A current student describes these expenses as “crazy” because so many club activities are actually more useful than classwork, and a requirement for recruitment in some industries, but it isn’t embedded in tuition, she says.
The parking perk
MBA aspirants headed to schools in urban environments may find the cost of parking will burn a big hole in their budgets. Five of the top 10 schools in Fortune’s ranking include a “transportation” line in their accounting: Stanford ($969), Booth ($1,944) Kellogg ($1,329, annotated as “travel”), NYU Stern ($1,132), and MIT Sloan ($2,250). Other schools include this expense in “personal costs.” Yet, on urban campuses not well served by public transportation, parking costs can be painful.
Back when he matriculated at UCLA Anderson, a lottery was held to allocate the limited on-campus parking spaces, recalls David Whelan, who graduated in 2002. Students who weren’t able to secure a place were at the mercy of finding on-street parking and subjected to stiff parking-ticket fines. “But then, if you won a spot through the lottery, the school rubbed salt in the wound with a ridiculous—it seemed to me at the time—quarterly parking fee,” Whelan says.
The lottery is long gone, but parking fees are still stiff: For 2021–22, it’s $374 each semester.
Exploding personal costs
Parking may not be a problem up in Hanover, N.H., but at least one 2019 graduate of Dartmouth College’s Tuck School of Business reports another kick to his wallet was lifestyle costs, running well over the school’s “moderate” budget. He confesses that he ate out three meals a day and went out for dinner or drinks with classmates four nights a week on average—and insists he wasn’t an anomaly. His days were long and packed with school-related activities, and he found there was little to no time to shop or cook, hence it was easy to blow through what was allocated to the miscellaneous living expense bucket.
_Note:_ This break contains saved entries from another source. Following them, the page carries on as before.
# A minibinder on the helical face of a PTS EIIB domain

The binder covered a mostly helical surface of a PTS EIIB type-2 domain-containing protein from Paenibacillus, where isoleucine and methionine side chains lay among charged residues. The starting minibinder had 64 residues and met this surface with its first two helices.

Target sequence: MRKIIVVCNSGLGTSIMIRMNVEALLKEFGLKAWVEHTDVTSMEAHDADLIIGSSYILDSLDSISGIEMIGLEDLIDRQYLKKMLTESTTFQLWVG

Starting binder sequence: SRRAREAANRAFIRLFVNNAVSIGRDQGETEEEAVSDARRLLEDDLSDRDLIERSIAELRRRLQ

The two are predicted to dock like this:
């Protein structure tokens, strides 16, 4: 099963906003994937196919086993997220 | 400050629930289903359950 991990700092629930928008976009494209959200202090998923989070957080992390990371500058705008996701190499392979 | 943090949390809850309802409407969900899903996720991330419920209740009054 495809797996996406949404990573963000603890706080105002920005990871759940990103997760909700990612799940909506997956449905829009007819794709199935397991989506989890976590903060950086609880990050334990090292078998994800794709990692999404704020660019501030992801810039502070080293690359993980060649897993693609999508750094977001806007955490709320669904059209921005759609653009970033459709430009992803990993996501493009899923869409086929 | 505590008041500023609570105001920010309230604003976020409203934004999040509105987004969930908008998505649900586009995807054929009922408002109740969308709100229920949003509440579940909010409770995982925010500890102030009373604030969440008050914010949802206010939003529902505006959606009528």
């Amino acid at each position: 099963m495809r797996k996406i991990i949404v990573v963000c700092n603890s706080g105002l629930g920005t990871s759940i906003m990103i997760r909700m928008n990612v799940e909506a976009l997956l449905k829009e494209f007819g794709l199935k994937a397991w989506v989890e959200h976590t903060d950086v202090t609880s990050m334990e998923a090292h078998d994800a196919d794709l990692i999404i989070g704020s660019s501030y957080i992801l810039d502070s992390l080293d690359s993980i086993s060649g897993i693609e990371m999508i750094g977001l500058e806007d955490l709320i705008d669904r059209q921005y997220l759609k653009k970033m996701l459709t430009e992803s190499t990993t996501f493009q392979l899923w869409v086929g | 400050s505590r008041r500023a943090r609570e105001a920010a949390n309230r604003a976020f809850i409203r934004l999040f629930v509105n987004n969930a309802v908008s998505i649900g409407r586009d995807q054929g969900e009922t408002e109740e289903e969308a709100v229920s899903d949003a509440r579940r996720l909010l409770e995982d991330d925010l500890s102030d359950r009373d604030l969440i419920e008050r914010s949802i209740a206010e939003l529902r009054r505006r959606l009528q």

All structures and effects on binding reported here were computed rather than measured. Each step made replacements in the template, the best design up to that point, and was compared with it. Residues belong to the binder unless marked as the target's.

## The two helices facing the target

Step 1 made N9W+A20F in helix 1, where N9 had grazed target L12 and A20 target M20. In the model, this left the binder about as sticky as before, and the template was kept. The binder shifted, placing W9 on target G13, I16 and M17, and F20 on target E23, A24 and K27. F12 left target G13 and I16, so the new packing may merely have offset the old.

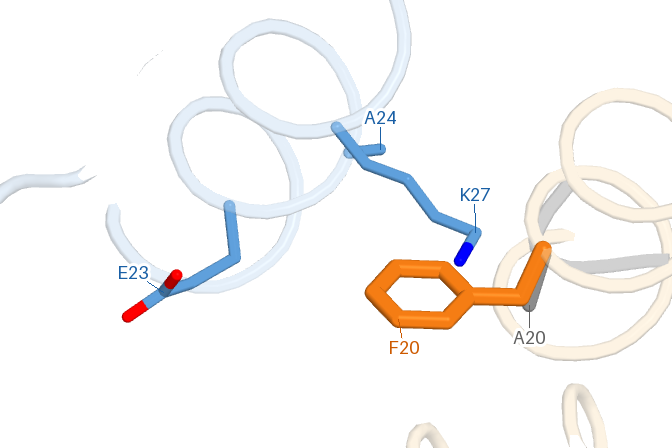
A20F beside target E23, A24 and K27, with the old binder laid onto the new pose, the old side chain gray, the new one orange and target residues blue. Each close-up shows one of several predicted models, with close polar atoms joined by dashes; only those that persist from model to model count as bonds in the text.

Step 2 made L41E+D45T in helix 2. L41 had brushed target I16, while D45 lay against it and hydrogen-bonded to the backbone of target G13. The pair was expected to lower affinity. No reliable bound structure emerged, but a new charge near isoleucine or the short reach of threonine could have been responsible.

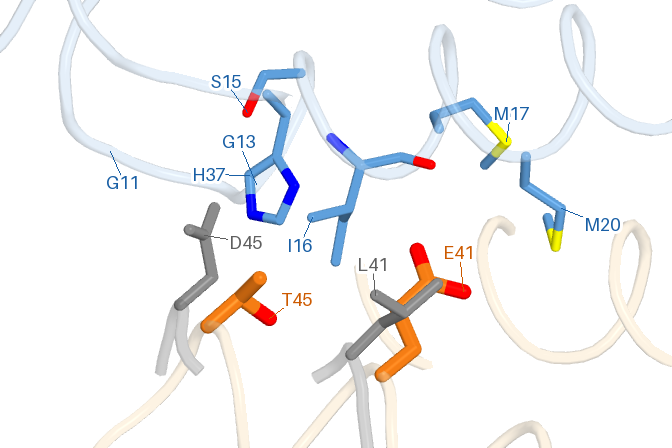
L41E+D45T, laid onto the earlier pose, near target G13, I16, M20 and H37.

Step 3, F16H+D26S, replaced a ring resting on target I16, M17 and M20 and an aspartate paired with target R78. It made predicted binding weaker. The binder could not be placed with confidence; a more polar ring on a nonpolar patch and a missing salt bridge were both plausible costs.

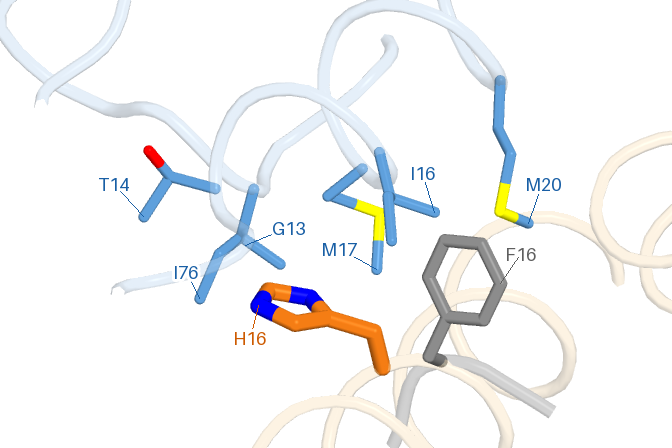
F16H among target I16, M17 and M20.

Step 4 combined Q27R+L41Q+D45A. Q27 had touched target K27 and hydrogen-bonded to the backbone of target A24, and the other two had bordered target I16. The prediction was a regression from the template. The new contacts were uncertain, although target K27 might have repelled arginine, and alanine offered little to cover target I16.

After travel and eating-out costs, this same Tuck grad (who requested anonymity so his parents won’t find out what he spent), identifies recruiting costs as another budget-buster. He says he spent a few thousand dollars visiting companies that weren’t covering these costs.
And anyone aspiring to change industries could also face a wardrobe upgrade, he notes. Transitioning from an engineering or tech career to investment banking could set you back a couple of unanticipated thousand dollars, as well.
Other grads offer a smattering of tales of sticker shock they experienced from the purchase of unbudgeted items early in their MBA matriculation—from the cost of a pair of Ray-Ban Wayfarer sunglasses to the purchase of an HP-12C calculator the night before an accounting exam. (I confess that was me, and I flubbed the test. Reverse Polish notation did not come readily to this English-as-a first-language speaker.)
Finally, there’s a cautionary tale from an MBA grad who thought she might save money by outsmarting the system and skipping health insurance in the gap between leaving her job and starting school. “Long story short,” she relays, “I got injured and needed to have knee surgery. Forgoing health insurance was very, very costly.”